More asset owners are leveraging technology to take the grunt work out of and improve transparency in alternatives managers research, especially as the asset class is gaining favour among investors.
The entire investment management industry is evolving at breakneck speeds, including the process of identifying proficient external asset managers, and monitoring an increasingly complex portfolio. More institutional investors are digitising the operational due-diligence framework so that potential risks and compliance issues are flagged in a timely way.
They are looking to dedicated technology platforms to perform robust quantitative analysis of large data sets and dig into qualitative information, according to Giulia Baiocchi, Asia Pacific director at DiligenceVault.
“The goal here is not only to boost the success rate of selecting the best managers, but also to minimise costly errors arising from operational and manager-related idiosyncratic risks,” Baiocchi said.
These platforms help investment managers collect and organise their content and data to reduce time spent on manual processes. With the ability to digitise and automate request-for-proposals (RFPs) and due diligence questionnaires (DDQs), managers researchers can increase the scale of the initial screening processes.
Asset owners and capital allocators can stay more informed, garner the best insights and drive faster decision-making by utilising a systematic way of prioritising key data points via flags and scoring systems.
In this way, they can improve the quality of manager monitoring, get ahead of known issues and strengthen clients’ trust by bringing timely information to the table.
The adoption of technology in manager research is particularly important for alternatives investments, which require a more robust vetting process as they are more nuanced, customised, and complex than traditional assets.
Alternatives also carry much higher liquidity risks, particularly in the private equity space, where investors’ capital is locked up for longer periods, making it harder to cash out when markets go south, or when a manager is a subject of idiosyncratic risk factor.

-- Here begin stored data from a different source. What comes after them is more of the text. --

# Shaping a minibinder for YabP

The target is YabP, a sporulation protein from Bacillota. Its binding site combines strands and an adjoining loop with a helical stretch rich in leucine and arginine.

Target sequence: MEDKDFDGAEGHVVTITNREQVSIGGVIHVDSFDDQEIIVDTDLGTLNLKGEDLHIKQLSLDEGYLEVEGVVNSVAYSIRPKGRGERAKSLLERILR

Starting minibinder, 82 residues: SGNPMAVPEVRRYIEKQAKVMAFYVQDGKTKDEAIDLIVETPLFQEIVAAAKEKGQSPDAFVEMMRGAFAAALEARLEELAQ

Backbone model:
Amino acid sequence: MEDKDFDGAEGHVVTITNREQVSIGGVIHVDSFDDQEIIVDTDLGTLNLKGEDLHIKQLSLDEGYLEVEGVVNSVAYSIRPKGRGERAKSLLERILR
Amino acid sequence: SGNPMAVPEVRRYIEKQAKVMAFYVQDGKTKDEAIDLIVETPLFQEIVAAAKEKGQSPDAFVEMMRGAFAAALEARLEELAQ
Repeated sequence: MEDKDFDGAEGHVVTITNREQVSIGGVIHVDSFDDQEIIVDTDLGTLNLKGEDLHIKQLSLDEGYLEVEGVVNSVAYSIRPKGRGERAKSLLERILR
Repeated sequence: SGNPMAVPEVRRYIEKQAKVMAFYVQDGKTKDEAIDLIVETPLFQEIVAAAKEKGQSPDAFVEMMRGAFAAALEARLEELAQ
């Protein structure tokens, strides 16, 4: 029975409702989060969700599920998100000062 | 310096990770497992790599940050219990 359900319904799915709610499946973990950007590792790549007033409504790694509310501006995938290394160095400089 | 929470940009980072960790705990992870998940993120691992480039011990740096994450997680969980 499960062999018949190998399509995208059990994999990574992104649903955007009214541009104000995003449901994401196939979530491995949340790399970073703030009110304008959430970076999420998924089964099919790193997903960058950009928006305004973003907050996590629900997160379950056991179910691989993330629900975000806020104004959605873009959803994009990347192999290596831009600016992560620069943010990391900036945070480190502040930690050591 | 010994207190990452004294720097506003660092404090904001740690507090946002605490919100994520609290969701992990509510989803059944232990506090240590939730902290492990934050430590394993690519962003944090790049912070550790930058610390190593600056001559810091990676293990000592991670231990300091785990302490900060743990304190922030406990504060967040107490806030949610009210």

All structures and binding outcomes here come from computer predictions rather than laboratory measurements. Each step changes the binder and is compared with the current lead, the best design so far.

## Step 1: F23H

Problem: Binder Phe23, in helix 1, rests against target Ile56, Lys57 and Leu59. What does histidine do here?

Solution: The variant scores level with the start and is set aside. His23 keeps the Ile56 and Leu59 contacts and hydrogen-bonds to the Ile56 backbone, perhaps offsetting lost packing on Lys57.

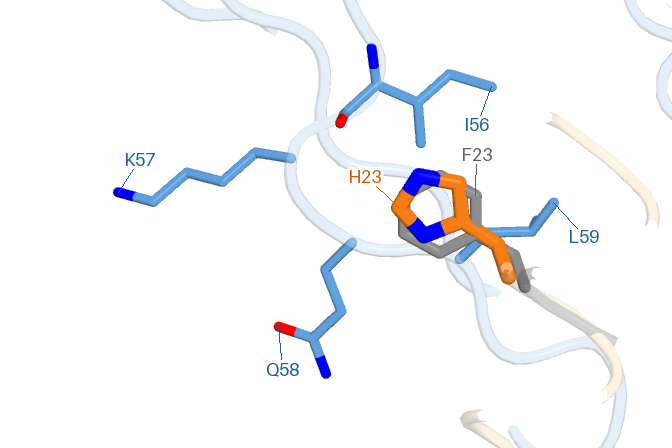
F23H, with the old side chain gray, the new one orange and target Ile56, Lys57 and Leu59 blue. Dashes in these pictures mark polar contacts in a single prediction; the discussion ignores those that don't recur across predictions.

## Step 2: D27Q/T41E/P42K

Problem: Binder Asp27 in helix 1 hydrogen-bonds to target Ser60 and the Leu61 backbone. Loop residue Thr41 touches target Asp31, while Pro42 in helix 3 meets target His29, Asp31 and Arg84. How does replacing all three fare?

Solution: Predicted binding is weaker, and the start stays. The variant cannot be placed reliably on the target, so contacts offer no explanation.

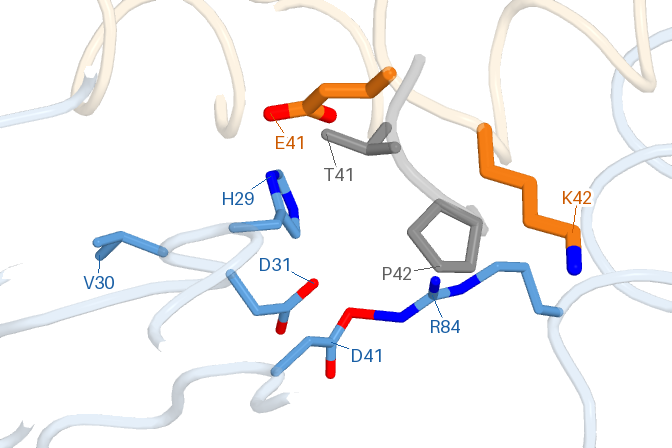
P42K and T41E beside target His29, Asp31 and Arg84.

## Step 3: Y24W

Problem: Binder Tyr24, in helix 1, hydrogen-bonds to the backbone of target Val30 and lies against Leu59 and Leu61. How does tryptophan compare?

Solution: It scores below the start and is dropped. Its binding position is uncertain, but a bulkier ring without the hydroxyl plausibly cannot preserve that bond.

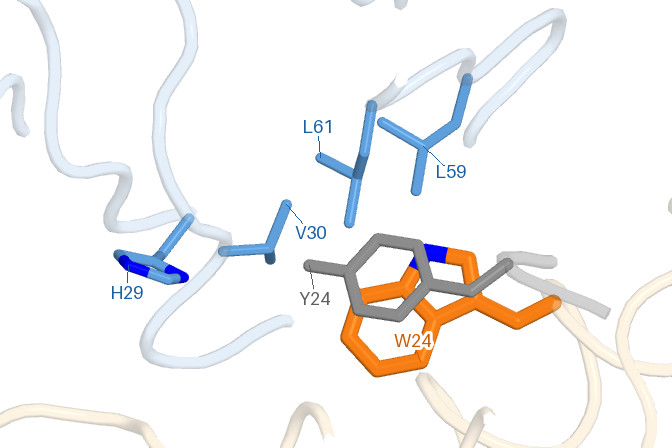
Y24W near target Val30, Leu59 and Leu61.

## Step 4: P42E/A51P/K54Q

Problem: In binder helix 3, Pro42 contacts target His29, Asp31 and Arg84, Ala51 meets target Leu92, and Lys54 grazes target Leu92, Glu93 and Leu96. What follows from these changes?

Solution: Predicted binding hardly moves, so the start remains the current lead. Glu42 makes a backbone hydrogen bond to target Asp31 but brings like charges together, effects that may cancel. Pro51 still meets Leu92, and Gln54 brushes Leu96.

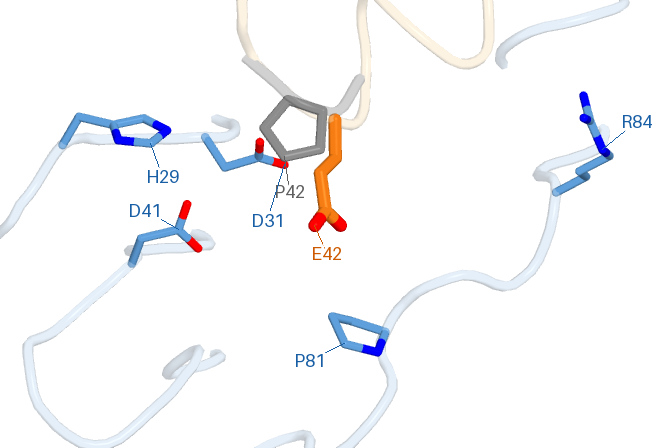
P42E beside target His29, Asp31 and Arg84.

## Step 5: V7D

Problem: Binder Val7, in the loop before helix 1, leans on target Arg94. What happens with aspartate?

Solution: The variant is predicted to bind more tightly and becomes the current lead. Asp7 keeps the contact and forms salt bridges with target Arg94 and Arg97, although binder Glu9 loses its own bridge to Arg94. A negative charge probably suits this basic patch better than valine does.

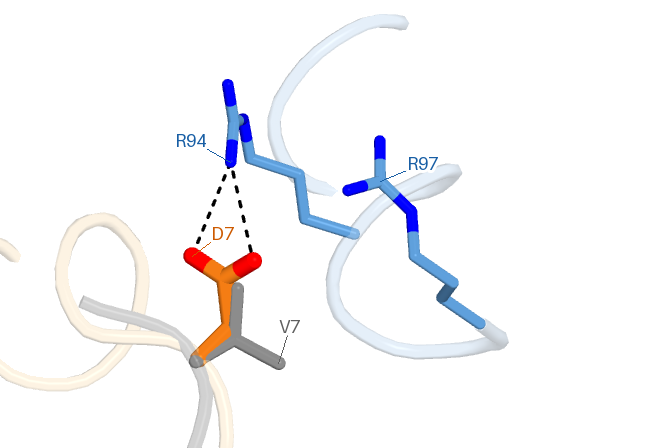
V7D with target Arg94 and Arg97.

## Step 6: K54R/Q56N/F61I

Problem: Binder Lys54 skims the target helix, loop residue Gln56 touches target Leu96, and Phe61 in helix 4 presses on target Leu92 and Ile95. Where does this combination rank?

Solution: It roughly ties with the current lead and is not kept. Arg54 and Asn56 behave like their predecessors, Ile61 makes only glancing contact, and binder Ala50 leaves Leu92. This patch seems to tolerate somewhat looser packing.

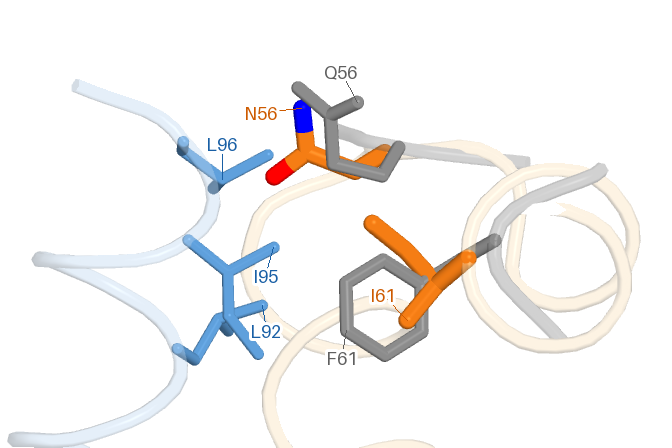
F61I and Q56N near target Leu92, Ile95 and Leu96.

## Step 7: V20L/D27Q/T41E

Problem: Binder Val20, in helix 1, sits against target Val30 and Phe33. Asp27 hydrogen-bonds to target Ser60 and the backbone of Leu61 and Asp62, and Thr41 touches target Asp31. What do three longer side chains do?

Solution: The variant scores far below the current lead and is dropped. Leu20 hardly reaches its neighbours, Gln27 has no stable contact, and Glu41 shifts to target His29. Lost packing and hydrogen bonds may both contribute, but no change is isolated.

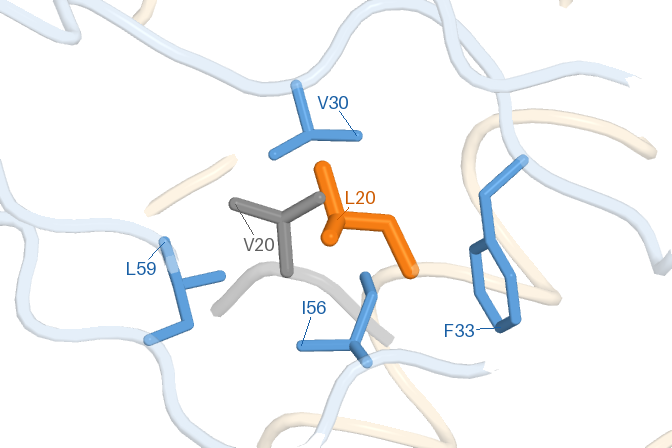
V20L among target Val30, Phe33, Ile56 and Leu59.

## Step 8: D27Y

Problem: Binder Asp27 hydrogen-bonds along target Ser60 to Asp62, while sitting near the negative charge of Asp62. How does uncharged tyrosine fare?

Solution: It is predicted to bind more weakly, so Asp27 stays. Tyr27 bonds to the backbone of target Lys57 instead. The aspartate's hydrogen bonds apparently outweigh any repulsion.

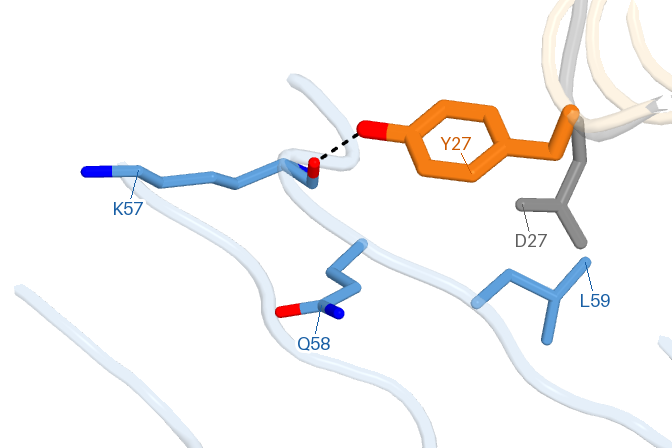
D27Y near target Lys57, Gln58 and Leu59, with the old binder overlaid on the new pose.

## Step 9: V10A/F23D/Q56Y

“Given the growing prominence of alternatives in the investment portfolios, asset owners should take a closer look at their manager due-diligence framework and reevaluate whether their current processes can effectively and efficiently screen for, research, and monitor these opportunities,” she said.
Asset allocators are also encouraged to pay close attention to quantitative as well as qualitative factors in these evaluations.
Qualitative factors such as a manager’s philosophy, culture, personnel, and business processes can most effectively predict managers’ future performance, according to a 2020 survey from the Chartered Alternative Investment Analyst Association (CAIA).
“All of this underscores how crucial it is for asset owners to leverage technology to minimise burdensome manual processes and unlock access to structured, usable and timely data as it allows them to devote time to gain better knowledge of their managers,” Baiocchi said.
THE RISING APPEAL OF ALTERNATIVES
Despite the severe economic and social impact brought on by the Covid-19 pandemic, alternative investments have grown significantly in the Asia Pacific (Apac) region.
Alternative assets under management (AUM) in the region totalled $3.3 trillion in 2020 and is expected to more than double to $6.9 trillion by 2025, thanks to a boom across private equity, hedge funds, and infrastructure assets, according to research from PricewaterhouseCoopers.
The factors fuelling the popularity of alternatives in Asia are similar to those underpinning the dramatic evolution in Asia’s demographics and economies. For instance, urbanisation in the region has led to a surge in the demand for infrastructure, driving private investments into the sector.
On the other hand, China’s rapidly liberalising financial services sector will be fertile ground for deal-makers over the next five years, according to Preqin. In the Apac region, venture capital is expected to remain one of the fastest growing areas through 2025, with internet and technology investments poised to attract the most interest within that asset class.
Current market conditions are conducive to alternative investing as well. The Covid-19 era has ushered in ultra-low interest rates and higher equity-market volatility, a combination that has spurred many institutional investors to look for loftier returns and diversification.
According to an ongoing survey conducted by AsianInvestor’s Asset Owner Insights, most institutional investors in the region are planning to increase their allocations to alternatives.
When asked about the reasons for investing in alternatives, 35% of them cited absolute returns, followed by long-term historical outperformance over public investments (27%) and portfolio diversification (20%), according to preliminary results of the survey from about 50 asset owners in Apac.